A path toward policy
“The kids get in here and start touching soil, [and] they change. It might keep them out of jail, or they may get a PhD,” Rev. Robert Jackson said of the 770 student interns the harvest center has hosted since 2002, as he threw vegetable scraps to excited chickens, which are famous in the neighborhood.
On a walk to the mission, local community leader Kenny Mbonu stopped the Jacksons on the street and began, unprompted, to talk about their impact. “These people are true pioneers in community food and in creating green spaces,” he said. “My kids held chickens for the first time at the farm. You should have seen their faces.”
While arguments for supporting urban growing often focus on food access, a 2016 literature review published by Johns Hopkins found that “urban agriculture’s most significant benefits center around its ability to increase social capital, community well-being and civic engagement with the food system.” At the same time, the report found that urban agriculture can negatively impact communities through gentrification, and recommended that the development process include a community’s most vulnerable residents in the decision making.
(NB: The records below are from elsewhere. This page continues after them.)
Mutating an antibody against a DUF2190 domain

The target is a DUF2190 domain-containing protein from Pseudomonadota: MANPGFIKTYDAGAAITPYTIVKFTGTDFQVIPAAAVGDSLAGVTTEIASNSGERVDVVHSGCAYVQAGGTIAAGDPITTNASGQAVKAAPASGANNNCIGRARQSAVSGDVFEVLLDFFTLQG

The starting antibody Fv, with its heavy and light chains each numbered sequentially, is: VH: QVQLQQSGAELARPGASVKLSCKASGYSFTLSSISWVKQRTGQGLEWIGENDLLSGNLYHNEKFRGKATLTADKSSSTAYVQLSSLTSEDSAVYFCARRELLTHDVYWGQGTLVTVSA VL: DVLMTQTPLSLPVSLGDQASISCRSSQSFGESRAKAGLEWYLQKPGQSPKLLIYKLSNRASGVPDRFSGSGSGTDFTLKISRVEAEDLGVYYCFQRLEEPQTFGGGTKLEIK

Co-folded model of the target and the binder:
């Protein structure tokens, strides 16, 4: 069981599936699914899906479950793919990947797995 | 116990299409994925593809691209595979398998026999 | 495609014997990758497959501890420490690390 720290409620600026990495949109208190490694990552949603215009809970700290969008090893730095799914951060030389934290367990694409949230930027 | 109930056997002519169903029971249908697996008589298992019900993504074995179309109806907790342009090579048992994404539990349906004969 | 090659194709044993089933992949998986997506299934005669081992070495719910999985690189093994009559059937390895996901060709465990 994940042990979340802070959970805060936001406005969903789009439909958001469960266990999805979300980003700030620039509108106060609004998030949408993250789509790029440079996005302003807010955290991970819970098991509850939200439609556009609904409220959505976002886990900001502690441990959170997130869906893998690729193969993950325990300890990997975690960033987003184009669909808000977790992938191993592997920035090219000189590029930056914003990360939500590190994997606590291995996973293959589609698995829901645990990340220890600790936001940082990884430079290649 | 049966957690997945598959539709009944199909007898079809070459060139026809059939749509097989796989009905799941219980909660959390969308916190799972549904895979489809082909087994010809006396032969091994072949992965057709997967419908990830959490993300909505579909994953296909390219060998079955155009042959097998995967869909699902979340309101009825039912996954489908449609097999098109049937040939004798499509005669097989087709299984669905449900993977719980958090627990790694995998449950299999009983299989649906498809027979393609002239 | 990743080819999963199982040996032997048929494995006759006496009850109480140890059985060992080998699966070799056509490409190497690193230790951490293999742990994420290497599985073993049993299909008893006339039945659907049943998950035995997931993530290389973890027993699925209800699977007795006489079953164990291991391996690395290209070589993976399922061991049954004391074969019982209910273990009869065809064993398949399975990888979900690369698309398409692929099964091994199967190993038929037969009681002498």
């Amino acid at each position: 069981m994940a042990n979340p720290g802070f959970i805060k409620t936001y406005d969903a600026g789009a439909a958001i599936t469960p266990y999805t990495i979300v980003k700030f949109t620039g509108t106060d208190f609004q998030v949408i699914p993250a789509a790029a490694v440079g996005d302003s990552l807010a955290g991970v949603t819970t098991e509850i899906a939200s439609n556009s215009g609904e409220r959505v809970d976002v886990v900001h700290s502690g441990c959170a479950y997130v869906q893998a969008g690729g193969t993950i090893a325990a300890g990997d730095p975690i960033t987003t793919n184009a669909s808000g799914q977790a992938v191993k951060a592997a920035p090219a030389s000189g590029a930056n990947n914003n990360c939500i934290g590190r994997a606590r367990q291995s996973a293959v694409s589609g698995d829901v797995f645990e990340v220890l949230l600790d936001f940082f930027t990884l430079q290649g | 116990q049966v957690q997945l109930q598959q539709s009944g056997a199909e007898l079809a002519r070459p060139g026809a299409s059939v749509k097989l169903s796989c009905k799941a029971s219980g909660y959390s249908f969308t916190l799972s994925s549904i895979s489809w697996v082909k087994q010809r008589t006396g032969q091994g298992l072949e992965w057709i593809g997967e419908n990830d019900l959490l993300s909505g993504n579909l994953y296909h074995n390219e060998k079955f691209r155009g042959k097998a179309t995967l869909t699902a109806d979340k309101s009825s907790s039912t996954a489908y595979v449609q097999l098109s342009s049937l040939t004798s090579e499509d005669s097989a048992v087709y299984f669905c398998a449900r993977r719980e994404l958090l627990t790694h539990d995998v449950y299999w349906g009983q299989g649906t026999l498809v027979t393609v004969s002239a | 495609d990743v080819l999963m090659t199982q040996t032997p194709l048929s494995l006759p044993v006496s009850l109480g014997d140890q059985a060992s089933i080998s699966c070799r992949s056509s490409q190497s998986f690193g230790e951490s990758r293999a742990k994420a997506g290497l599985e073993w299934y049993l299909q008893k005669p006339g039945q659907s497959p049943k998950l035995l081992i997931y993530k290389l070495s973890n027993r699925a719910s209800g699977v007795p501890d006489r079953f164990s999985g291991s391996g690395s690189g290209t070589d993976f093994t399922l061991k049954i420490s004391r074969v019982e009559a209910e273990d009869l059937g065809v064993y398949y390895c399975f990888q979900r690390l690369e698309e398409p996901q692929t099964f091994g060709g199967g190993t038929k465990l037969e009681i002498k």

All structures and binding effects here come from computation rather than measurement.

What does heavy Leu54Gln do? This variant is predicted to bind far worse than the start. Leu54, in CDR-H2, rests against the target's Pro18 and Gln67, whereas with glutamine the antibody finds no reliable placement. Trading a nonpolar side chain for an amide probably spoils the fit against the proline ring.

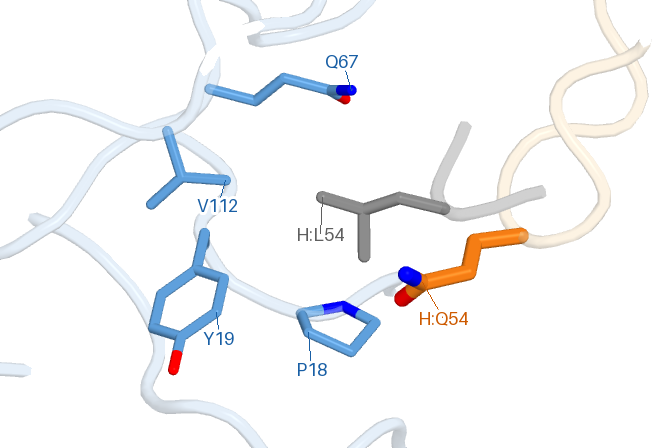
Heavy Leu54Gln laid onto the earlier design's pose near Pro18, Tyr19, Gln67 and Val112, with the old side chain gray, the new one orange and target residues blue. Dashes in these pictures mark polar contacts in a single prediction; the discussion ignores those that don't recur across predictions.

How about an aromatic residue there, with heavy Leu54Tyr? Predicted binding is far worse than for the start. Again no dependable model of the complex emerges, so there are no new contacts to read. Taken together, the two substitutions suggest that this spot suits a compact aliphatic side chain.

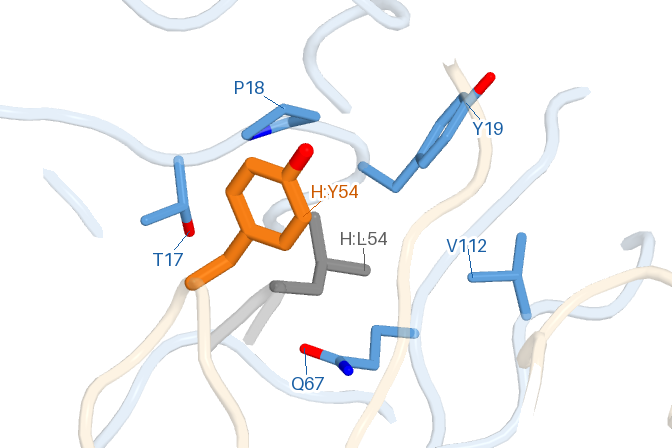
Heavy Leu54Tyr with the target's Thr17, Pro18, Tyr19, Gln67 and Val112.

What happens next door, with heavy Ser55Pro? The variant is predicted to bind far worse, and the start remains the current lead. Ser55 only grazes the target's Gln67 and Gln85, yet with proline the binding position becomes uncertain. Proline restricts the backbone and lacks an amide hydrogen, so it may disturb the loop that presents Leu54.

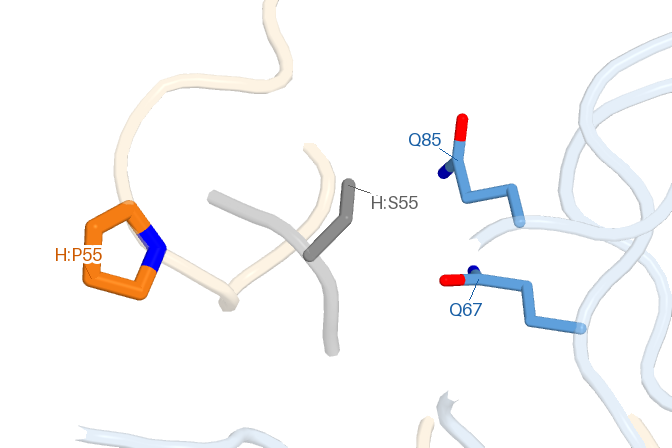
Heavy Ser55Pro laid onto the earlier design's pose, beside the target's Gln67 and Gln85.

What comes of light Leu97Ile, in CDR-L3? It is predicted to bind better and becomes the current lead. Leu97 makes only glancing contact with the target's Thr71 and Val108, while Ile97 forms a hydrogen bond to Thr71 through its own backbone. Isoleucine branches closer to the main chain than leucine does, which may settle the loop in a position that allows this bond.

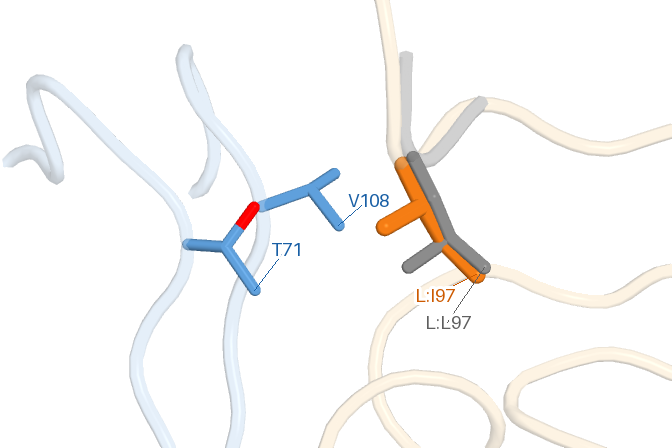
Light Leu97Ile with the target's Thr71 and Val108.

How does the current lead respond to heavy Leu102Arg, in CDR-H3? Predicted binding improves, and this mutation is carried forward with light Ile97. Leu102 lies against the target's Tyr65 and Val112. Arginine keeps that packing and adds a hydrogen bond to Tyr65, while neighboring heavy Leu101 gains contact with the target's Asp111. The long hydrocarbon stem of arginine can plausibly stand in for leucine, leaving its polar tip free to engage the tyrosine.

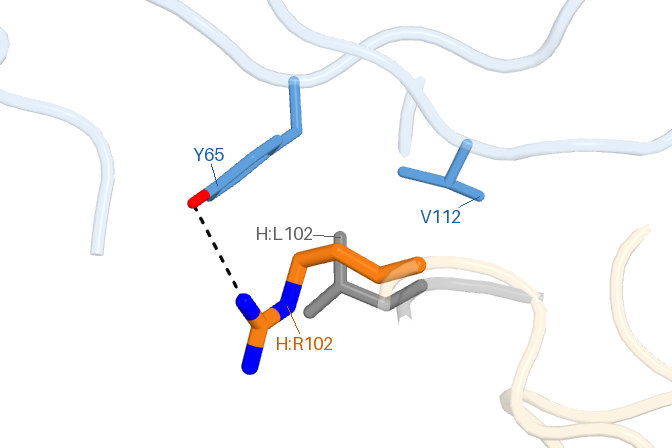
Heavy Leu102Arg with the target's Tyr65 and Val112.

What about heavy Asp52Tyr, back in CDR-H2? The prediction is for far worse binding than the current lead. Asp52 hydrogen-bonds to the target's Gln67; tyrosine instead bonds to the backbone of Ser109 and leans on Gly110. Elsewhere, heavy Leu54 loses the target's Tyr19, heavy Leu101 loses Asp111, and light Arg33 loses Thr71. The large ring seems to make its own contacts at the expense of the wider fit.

Which is why advocates say involving community leaders and small growers in the policy process is so important. A public hearing on urban ag policy held last fall left a bitter taste in community organizers’ mouths; advocates said the meeting was largely skewed toward for-profit, primarily white growers, while community growers of color were underrepresented.
Luisa Santos, who testified on behalf of the Design Trust for Public Space at that meeting, called for a citywide task force that would review the proposed plan. A diversity of growers on that task force is key, she said, as is acknowledging resource gaps between community and commercial growers.
Protecting access to land, especially spaces community members have already invested in, is also an issue an urban agriculture plan could help with, Santos said. Espinal said he hears from constituents “all the time” about land issues. Many community gardens have been lost in the past two years to development or have been taken over by the city to build affordable housing.
And simple clarity would help everyone involved in the system, from community gardeners to large-scale commercial farms, Santos said. “One of the great opportunities with an urban agriculture plan is just making sure that there is policy for what you can and cannot do in relation to growing food, for yourself or to sell.”
Moving forward, Espinal said he envisions a future plan that would create opportunities for commercial growers to work together with and help community growers. “My main goal in the next few months is working with all stakeholders, figuring out what are the issues and barriers, and putting a policy document together.”
Santos said the Design Trust felt the legislative change was a disappointing setback, but that it didn’t destroy the possibility of “achieving a comprehensive agriculture plan” in the future, and that the organization is now putting together a task force to work alongside elected officials.
In the meantime, growers like the Jacksons will keep digging in the dirt and distributing food for as long as they’re able, tending to the hole in the hoop house and cutting back the cherry tree.
“We had an agreement with the birds,” Rev. DeVanie Jackson said. “They get the top and we get the bottom. But now, they’re getting everything.”